5842 111 St., 780-760-2228, theglassmonkey.ca
Gaeng Kiew Wan (Green Curry) | Viphalay
“It has just the right heat and complexity of flavour. Served over coconut rice, it is positively divine.” – Karen Cantine
10724 95 St.,780-423-3213, viphalay.com
Green Curry with Prawns and Coconut Rice | Million Thai
It’s tough to fuel someone with as active a lifestyle as Alissa St. Laurent. Though her day job as an accountant may be fairly sedentary, she more than balances that out as an ultramarathon runner who frequently races distances of more than 100 kilometres and breaks records – she was the first female to ever win the 125-kilometre Canadian Death Race in 2015.

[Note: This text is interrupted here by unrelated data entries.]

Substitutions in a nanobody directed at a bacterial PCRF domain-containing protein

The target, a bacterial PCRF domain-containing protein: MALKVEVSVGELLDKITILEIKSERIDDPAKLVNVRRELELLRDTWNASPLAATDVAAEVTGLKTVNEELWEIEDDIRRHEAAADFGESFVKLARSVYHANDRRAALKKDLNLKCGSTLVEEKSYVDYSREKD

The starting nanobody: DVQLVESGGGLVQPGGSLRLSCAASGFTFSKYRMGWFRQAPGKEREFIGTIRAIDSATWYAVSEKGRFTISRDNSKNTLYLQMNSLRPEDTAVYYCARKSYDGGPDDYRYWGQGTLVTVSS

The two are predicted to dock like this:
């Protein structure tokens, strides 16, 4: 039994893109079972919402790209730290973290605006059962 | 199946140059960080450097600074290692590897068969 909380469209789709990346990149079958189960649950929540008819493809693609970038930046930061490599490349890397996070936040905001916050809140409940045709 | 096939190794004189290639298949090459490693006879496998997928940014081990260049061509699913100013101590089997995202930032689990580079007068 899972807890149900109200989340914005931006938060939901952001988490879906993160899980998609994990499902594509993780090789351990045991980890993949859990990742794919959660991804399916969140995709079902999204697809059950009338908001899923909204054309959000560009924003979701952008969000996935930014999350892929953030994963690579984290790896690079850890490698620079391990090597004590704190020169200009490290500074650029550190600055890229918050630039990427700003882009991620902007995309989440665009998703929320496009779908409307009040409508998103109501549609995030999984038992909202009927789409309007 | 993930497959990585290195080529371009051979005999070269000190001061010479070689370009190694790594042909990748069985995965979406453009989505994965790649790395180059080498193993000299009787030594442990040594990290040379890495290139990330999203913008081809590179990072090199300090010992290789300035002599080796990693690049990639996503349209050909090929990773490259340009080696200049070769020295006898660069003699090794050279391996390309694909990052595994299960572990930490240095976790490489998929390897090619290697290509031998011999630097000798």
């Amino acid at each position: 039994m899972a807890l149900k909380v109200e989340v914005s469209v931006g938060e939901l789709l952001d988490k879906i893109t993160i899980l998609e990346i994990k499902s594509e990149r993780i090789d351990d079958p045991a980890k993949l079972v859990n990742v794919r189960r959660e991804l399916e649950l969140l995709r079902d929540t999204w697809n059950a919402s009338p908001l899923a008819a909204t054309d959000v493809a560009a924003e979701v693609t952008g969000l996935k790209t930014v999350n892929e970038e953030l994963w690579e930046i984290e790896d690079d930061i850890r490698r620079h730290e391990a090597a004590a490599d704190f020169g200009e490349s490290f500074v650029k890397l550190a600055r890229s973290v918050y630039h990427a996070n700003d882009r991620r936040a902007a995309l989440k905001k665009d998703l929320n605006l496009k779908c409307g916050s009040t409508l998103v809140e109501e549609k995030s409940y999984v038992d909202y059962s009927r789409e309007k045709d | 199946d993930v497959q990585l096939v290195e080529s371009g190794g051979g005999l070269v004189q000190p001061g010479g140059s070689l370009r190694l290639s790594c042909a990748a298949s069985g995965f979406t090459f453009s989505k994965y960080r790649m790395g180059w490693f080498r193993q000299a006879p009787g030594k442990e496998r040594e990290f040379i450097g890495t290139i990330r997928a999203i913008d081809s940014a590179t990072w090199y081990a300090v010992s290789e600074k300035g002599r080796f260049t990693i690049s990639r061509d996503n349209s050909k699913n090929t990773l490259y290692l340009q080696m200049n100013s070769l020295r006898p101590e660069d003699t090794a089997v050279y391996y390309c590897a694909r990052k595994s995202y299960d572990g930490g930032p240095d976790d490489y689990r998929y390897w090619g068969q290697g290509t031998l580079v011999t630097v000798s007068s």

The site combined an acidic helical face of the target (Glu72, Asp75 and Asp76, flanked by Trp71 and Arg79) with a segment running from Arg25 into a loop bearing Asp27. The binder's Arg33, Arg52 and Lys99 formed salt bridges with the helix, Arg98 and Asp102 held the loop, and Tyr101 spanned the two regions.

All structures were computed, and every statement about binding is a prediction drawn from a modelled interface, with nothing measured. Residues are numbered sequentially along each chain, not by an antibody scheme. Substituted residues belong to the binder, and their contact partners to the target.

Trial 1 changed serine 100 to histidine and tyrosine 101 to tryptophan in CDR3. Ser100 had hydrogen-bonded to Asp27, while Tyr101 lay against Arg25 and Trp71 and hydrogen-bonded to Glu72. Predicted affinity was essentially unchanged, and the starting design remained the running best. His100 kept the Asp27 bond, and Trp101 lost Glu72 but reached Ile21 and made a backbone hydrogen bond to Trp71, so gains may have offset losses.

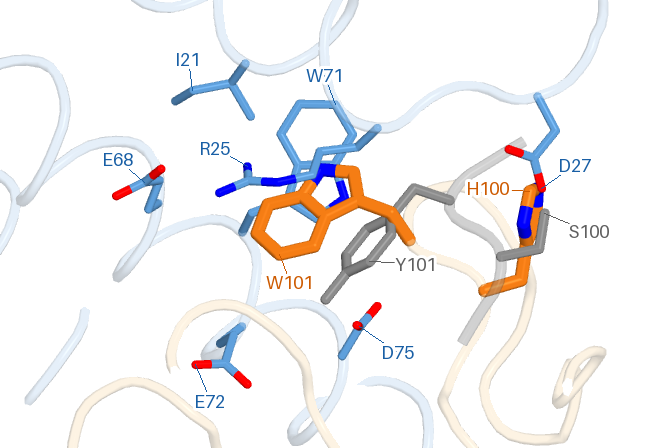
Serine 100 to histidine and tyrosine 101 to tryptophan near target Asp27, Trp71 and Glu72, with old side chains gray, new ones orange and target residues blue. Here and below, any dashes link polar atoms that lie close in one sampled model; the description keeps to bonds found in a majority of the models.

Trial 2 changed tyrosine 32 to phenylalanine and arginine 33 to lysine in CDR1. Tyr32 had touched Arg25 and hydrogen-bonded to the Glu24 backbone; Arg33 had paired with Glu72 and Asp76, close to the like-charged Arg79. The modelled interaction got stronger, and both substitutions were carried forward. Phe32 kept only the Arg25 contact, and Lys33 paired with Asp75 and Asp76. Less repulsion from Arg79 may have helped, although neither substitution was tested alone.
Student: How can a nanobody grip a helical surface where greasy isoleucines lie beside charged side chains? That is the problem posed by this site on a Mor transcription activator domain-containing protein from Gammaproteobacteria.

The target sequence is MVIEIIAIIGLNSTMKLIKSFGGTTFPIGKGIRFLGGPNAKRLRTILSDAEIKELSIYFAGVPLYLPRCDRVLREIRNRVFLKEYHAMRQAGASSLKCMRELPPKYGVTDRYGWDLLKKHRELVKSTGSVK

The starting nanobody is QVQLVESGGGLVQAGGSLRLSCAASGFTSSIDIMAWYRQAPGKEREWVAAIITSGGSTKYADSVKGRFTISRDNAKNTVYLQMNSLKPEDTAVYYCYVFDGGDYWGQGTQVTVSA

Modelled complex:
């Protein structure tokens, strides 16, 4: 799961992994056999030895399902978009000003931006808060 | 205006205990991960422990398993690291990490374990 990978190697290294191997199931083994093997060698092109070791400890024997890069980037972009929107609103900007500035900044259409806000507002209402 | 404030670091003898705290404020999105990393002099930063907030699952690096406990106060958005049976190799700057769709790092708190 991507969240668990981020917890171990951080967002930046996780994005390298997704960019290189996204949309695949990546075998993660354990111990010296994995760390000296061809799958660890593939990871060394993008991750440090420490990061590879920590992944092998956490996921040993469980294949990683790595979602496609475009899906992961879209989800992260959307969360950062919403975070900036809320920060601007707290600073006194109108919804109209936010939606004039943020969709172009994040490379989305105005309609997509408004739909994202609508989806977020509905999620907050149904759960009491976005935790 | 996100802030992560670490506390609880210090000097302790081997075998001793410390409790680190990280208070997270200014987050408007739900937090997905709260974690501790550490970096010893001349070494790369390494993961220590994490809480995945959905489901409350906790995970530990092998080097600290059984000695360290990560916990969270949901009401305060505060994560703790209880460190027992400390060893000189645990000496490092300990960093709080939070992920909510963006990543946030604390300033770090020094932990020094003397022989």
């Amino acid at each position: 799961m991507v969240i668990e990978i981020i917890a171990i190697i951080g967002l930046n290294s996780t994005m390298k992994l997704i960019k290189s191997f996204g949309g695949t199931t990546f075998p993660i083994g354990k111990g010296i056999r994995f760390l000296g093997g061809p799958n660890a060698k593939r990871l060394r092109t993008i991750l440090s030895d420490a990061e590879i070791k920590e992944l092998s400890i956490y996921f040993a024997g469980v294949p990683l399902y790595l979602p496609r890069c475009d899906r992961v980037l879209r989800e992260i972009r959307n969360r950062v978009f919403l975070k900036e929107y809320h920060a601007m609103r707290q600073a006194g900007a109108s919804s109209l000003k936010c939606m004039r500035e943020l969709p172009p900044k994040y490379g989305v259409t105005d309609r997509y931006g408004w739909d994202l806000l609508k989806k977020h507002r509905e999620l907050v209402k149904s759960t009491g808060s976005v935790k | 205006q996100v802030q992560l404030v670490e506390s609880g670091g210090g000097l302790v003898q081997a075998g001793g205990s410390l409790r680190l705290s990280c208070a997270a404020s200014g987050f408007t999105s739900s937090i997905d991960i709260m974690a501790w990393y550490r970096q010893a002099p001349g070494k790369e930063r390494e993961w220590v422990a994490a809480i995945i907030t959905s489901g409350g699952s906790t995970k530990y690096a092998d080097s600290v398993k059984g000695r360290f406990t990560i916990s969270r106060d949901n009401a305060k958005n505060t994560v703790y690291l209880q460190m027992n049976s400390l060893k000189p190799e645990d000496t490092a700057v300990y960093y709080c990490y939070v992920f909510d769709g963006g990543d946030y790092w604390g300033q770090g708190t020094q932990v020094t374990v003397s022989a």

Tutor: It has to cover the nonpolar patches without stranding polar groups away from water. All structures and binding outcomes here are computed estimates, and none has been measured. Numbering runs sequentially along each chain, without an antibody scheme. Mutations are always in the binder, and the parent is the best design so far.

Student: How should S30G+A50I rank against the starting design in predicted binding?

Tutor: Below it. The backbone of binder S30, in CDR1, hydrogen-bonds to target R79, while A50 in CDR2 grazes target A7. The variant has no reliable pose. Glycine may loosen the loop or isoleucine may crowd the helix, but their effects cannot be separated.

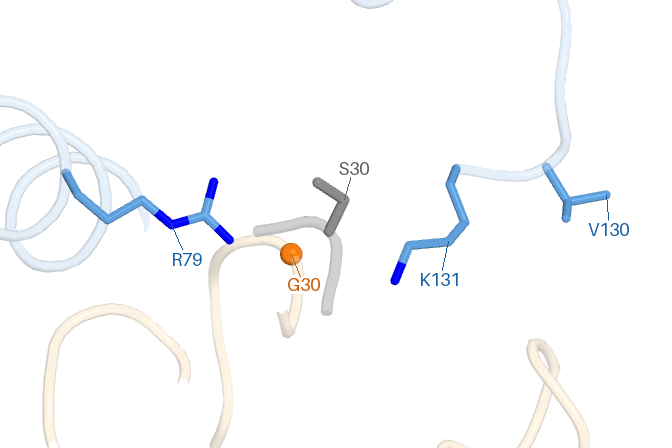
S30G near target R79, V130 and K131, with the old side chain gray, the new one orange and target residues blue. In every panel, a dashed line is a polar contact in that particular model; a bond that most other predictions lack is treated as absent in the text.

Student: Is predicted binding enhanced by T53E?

St. Laurent needs something that will provide her with adequate fuel as well as a ton of flavour, and the green curry with prawns and coconut rice at Million Thai delivers.
“It is undoubtedly my most frequent restaurant/takeout meal,” says St. Laurent. In fact, the dish was on her mind because she had it just the night before speaking with us. “I walked in the door from a 50-kilometre training run and told my boyfriend, ‘I’m starving and tired and you’re definitely in charge of dinner tonight.’
“It’s my spicy comfort food, packed with lots of veggies and is satiating – my appetite gets crazy when I’m training so much – without feeling too heavy.” – A.S.